Final answer:
The activation energy of a reaction can be determined using the Arrhenius equation. Given the activation energy of 50.2 kJ/mol at 25°C, we can use the equation k₂ = 2k₁ to find the temperature at which the rate constant doubles. The temperature at which the rate constant doubles is approximately 345°C.
Step-by-step explanation:
The activation energy of a reaction can be determined using the Arrhenius equation, which relates the rate constant of a reaction to its temperature. The equation is k = Ae^(-Ea/RT), where k is the rate constant, A is the frequency factor, Ea is the activation energy, R is the gas constant, and T is the temperature in Kelvin. In this case, we are given the activation energy of 50.2 kJ/mol at 25°C. To find the temperature at which the rate constant doubles, we can use the equation k₂ = 2k₁, where k₂ is the rate constant at the new temperature and k₁ is the rate constant at 25°C.

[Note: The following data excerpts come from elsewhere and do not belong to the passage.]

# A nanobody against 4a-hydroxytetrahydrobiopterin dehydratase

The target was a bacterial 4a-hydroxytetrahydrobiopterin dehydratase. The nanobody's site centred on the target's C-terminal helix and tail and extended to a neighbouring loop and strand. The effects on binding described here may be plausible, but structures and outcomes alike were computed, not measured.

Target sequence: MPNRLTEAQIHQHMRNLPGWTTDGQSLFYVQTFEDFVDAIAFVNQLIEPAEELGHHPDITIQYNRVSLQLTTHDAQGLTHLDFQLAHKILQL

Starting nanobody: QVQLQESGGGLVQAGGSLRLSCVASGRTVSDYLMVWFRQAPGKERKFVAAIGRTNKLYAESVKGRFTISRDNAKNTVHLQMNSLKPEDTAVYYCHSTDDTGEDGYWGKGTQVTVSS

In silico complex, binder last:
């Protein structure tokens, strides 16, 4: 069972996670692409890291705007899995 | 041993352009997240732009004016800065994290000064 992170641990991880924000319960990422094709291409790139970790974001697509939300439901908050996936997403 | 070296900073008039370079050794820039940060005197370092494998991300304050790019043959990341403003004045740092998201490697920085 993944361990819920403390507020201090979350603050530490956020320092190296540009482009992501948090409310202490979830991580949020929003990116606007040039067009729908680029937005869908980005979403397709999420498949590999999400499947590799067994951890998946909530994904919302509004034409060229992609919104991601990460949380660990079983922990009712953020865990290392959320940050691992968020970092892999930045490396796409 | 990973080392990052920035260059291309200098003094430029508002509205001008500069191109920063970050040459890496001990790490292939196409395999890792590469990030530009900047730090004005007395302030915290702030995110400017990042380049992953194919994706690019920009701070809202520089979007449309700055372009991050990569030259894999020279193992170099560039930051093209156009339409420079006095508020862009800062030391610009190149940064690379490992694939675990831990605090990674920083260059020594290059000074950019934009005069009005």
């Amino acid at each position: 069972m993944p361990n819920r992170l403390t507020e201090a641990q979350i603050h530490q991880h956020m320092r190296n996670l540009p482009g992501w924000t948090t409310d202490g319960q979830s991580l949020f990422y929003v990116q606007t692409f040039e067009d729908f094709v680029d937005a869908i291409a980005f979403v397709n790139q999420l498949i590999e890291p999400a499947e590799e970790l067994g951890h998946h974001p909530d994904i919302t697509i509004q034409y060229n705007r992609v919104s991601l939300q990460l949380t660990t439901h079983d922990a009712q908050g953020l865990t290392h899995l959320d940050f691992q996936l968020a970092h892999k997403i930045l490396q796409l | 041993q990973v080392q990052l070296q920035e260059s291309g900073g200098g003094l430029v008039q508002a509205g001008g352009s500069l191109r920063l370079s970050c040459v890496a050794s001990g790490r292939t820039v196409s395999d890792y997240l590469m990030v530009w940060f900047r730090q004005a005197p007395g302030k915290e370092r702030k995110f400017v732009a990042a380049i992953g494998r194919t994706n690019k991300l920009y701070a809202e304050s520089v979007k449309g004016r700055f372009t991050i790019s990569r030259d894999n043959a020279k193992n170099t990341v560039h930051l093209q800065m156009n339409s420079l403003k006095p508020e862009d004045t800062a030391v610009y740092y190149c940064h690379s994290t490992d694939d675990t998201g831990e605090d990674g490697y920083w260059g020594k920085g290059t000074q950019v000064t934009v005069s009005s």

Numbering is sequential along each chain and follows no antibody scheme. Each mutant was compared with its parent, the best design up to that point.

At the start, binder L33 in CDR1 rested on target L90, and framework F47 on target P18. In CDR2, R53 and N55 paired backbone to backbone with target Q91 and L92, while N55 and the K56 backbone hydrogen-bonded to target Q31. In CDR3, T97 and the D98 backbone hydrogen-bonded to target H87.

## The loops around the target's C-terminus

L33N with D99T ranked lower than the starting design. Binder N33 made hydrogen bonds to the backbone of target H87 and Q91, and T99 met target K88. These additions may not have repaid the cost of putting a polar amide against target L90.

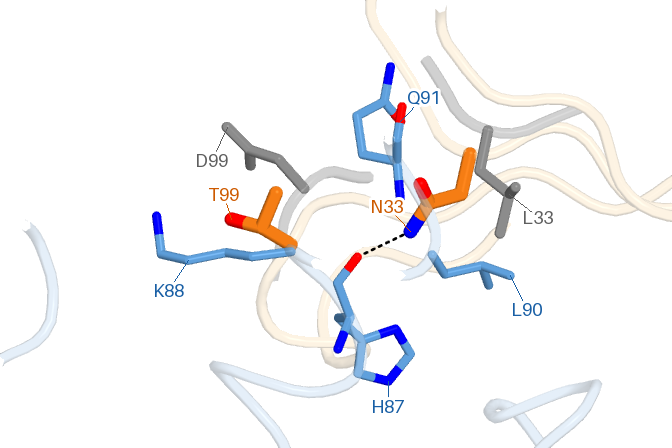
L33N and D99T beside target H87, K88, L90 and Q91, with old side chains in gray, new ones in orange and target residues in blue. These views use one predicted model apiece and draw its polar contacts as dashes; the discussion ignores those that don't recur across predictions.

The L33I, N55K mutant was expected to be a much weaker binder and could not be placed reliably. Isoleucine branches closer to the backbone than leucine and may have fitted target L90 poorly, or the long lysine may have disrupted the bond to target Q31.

First, we need to convert the given activation energy from kJ/mol to J/mol, so Ea = 50.2 x 1000 = 50200 J/mol. Next, we can rearrange the Arrhenius equation in terms of temperature: T₂ = (Ea/R)((1/T₁) - (1/T₂)). Substituting the given values, T₁ = 25°C = 298 K and k₂ = 2k₁, we can solve for T₂. Plugging the values into the equation, we get 2 = e^-(50200/RT₂), which simplifies to ln(2) = -(50200/RT₂). Solving for T₂, we find that the temperature at which the rate constant doubles is approximately 345°C.